* _ACTION ITEM_: Examine each line of the data. Copy the line if it includes the word "contacts".
-- INPUT DATA follows --
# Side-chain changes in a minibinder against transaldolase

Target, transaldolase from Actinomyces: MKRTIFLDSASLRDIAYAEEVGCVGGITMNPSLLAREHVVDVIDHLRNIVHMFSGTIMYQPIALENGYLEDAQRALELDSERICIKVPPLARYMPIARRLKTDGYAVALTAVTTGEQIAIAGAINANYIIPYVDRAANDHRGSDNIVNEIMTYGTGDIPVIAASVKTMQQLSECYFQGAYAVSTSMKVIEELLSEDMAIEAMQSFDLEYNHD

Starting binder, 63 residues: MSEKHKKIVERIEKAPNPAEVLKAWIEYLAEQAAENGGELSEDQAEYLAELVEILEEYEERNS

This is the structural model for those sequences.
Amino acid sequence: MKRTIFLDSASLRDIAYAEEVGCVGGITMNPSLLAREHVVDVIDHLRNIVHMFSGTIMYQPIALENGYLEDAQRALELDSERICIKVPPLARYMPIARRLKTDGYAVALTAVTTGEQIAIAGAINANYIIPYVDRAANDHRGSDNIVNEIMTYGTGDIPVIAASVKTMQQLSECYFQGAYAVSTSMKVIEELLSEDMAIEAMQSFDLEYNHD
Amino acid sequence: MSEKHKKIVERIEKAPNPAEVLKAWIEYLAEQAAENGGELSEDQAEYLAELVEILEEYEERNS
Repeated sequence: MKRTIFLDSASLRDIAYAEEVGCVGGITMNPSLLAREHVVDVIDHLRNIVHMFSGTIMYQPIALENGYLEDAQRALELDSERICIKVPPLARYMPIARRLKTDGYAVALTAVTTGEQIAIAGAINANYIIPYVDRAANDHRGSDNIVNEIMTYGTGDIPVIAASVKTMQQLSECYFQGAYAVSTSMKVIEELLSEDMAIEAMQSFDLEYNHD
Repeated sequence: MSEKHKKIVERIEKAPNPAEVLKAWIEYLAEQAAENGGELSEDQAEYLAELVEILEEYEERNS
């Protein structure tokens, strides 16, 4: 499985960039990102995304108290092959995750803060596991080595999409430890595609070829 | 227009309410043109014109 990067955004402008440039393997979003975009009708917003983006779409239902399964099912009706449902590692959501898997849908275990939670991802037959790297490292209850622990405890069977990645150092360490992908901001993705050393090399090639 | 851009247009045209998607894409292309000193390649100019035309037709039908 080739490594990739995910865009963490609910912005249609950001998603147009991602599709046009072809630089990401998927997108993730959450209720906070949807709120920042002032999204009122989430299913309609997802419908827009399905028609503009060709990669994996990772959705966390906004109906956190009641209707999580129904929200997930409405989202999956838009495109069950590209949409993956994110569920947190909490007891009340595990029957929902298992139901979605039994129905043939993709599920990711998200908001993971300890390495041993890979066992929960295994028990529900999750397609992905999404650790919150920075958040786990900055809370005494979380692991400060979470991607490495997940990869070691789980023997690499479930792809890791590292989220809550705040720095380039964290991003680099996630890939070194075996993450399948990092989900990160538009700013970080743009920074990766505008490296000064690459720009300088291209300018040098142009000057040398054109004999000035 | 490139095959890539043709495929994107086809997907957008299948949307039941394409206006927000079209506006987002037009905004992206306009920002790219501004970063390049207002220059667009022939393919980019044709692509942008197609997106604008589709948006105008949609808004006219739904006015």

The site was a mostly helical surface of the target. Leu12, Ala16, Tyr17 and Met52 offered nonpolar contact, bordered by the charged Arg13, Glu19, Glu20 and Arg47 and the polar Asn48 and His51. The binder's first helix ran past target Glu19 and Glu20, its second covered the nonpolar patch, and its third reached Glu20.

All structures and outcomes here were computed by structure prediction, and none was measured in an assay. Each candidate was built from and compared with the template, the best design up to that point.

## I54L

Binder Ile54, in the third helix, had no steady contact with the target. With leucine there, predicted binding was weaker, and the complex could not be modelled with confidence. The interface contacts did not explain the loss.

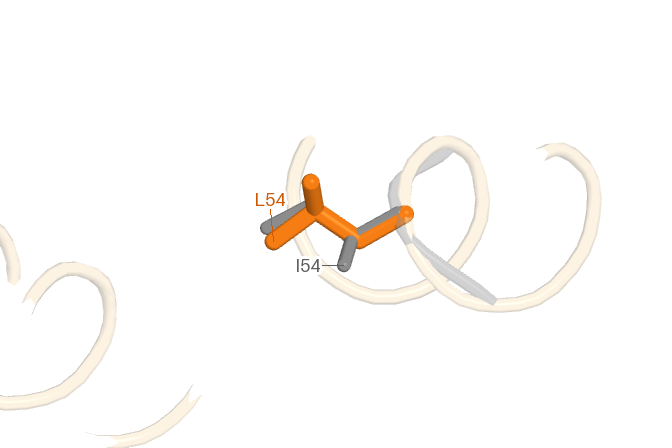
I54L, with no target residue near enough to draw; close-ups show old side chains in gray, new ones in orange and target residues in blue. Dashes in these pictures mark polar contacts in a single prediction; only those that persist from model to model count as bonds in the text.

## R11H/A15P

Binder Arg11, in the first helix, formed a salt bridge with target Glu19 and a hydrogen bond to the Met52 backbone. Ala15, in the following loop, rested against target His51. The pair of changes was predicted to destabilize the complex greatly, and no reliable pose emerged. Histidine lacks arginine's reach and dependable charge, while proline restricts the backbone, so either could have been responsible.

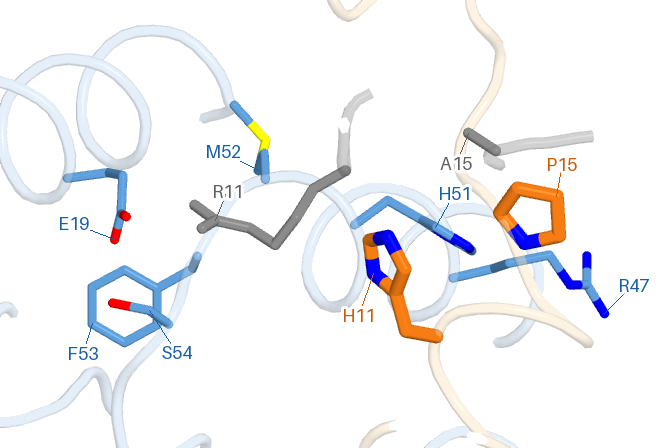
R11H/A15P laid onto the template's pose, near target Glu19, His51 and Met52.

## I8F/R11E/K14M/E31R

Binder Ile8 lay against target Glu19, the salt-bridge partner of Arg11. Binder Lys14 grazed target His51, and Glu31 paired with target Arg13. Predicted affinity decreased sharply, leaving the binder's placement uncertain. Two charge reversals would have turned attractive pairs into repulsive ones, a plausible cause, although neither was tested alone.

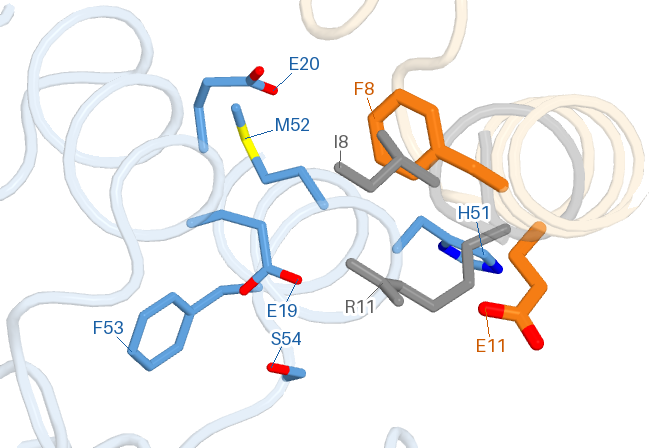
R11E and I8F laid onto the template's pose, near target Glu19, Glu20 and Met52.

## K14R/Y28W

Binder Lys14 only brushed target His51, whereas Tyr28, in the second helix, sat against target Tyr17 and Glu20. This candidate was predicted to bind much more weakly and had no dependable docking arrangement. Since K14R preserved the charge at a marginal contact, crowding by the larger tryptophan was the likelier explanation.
-- INPUT DATA concluded --
* _ANSWER_:
Binder Ile54, in the third helix, had no steady contact with the target. With leucine there, predicted binding was weaker, and the complex could not be modelled with confidence. The interface contacts did not explain the loss.
I54L, with no target residue near enough to draw; close-ups show old side chains in gray, new ones in orange and target residues in blue. Dashes in these pictures mark polar contacts in a single prediction; only those that persist from model to model count as bonds in the text.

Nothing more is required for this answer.